The aim of this research was to understand Hispanic American older adults’ perceptions of the benefits, barriers, and readiness to use a USB (Universal Serial Bus) PHR system to manage their chronic illnesses. It is hoped that the knowledge gained from the study will provide a valuable link to adoption of a PHR by minority populations.
Research involved a focus group session in which older adult Hispanic Americans were provided information regarding PHRs and then were asked several questions regarding their knowledge, perception, and willingness to begin using a personal health record to manage their own health. A translator translated the presentation and questions. The focus group began with an explanatory PowerPoint presentation that highlighted the use of PHRs in general. Participants were then shown how a USB PHR is programmed to include personal identification information and basic health status, as well as how a USB PHR can keep track of information such as MRI images, blood sugar levels, and other historically significant information pertinent to care. An I-Clicker automated response system was use to poll participants’ responses to several questions, and questions were analyzed statistically.
Overall, participants knew little about PHRs systems before the presentation, and the majority said they would be willing to use USB PHRs, especially if they had help to fill them out. It is the conclusion of this study that PHRs will be of benefit to older adults many different backgrounds, but acclimating one to their use will depend on the background of the older adult.
During the focus study, it became evident that a barrier to the research was the need to have confidentiality forms signed by participants. Participants came from several Hispanic countries, and were concerned that by signing the forms, they would no longer remain anonymous. Several people who were originally willing to participate left the focus group before it began because of this. Research was still conducted with an adequate number of participants, but had there not been an issue with confidentiality, statistics could have been more representative of the older adult Hispanic population.
Another barrier that became evident during the presentation was the interpretation of the questions presented to the focus group. Although they were translated into Spanish for the participants, the phrasing of the questions and the formatting for response became difficult for participants to understand, especially to those who had never used an automatic response system before.

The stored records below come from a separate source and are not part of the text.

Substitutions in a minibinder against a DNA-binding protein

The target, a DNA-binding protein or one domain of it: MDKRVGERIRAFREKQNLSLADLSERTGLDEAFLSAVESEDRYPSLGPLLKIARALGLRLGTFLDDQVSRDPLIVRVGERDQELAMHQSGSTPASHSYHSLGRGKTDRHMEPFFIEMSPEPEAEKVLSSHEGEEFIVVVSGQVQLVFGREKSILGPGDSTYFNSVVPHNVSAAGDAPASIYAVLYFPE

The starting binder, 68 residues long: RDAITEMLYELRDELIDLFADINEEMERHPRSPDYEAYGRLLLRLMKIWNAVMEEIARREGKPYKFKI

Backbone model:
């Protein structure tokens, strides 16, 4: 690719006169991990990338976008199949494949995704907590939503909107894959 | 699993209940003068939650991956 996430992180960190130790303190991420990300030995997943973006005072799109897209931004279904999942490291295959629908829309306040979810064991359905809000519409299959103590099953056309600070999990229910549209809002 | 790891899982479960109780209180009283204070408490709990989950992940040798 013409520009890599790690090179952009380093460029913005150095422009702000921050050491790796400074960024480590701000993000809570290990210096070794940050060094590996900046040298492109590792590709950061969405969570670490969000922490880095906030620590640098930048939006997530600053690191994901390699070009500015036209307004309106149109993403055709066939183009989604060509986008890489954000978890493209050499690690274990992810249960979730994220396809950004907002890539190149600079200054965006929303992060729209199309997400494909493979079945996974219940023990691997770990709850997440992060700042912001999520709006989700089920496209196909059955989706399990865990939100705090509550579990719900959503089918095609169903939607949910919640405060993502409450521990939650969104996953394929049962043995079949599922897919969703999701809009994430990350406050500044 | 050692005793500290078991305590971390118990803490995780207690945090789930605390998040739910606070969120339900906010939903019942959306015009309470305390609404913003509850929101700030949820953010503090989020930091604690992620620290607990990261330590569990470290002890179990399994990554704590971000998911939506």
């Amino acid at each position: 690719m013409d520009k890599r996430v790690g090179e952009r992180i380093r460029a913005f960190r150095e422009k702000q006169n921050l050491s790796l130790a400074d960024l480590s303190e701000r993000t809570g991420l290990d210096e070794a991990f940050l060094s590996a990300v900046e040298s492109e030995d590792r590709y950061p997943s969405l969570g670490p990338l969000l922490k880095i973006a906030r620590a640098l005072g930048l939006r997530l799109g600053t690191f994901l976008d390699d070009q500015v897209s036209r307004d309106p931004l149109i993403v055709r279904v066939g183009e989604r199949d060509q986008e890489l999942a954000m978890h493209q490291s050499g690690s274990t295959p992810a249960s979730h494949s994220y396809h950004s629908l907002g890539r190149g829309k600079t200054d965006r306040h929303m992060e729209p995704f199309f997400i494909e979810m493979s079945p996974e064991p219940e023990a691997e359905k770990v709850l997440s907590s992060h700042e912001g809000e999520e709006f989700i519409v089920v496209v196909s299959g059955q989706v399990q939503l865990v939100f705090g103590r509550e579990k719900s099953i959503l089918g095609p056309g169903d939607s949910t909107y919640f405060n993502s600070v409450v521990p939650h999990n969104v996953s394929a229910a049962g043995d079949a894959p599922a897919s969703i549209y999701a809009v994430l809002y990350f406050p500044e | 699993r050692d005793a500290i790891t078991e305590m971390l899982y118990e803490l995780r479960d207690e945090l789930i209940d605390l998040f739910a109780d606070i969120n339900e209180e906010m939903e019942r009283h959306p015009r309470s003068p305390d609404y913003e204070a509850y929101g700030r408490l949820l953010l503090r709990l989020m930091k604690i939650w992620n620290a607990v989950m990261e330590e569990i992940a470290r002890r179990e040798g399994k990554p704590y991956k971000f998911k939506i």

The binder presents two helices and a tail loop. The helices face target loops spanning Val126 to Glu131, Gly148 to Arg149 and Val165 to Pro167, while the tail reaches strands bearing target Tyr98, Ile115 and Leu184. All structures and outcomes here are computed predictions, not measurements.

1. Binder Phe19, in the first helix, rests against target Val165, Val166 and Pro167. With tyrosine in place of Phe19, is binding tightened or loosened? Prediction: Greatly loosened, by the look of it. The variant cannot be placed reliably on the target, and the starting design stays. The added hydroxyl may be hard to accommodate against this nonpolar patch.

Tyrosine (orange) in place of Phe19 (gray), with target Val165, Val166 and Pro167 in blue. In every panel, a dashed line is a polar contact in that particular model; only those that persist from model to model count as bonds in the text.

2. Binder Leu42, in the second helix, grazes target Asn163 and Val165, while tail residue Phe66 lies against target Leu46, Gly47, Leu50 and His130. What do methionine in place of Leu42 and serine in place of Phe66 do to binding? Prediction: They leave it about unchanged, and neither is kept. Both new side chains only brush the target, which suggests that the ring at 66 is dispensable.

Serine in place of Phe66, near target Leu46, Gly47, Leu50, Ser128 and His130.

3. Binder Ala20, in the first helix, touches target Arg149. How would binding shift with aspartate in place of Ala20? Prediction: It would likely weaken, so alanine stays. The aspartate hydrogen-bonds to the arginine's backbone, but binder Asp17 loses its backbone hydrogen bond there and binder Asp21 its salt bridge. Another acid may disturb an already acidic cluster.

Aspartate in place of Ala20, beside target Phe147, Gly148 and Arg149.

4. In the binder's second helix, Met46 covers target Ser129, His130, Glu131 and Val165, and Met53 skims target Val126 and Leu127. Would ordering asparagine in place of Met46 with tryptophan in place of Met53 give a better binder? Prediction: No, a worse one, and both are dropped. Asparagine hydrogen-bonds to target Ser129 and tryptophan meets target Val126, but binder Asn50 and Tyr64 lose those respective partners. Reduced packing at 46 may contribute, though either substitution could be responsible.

If anything, this study has taught me that research regulations have a long way to come before they meet the needs of different cultures. It seems necessary for one to follow standard prerequisites to protect validity of results in research, such as maintaining certain agreements of confidentiality, liability, etc. There is historically valid reasoning for such rules: to protect the research subjects and maintain confidence in the integrity of research as whole. It seems, however, that as long as these prerequisites for validity in research are deemed to be continually necessary, barriers to obtaining that information will continue to be difficult among subjects from other cultures who are not as comfortable with such tight regulations. We may continue to expect acculturation from other minority groups in the United States in regards to following traditional American policies, but with the growing minority population at hand, it may do us good to learn to have a little acculturation ourselves. By better coming to understand minority populations’ take on research regulation, we will better know how to approach further research of these minority populations.
References
- American Health Information Management Association (AHIA)/American Medical Informatics Association (AMIA) (2007).The value of personal health records: A Joint Position Statement for Consumers of Healthcare. Journal of AHIMA, 78(4), 22, 24.
- Institute of Medicine (IOM (2001) Crossing the Quality Chasm. Washington, DC: National Academies Press.
- Institute of Medicine (IOM) (2008). Retooling for an Aging America Washington, DC: National Academies Press.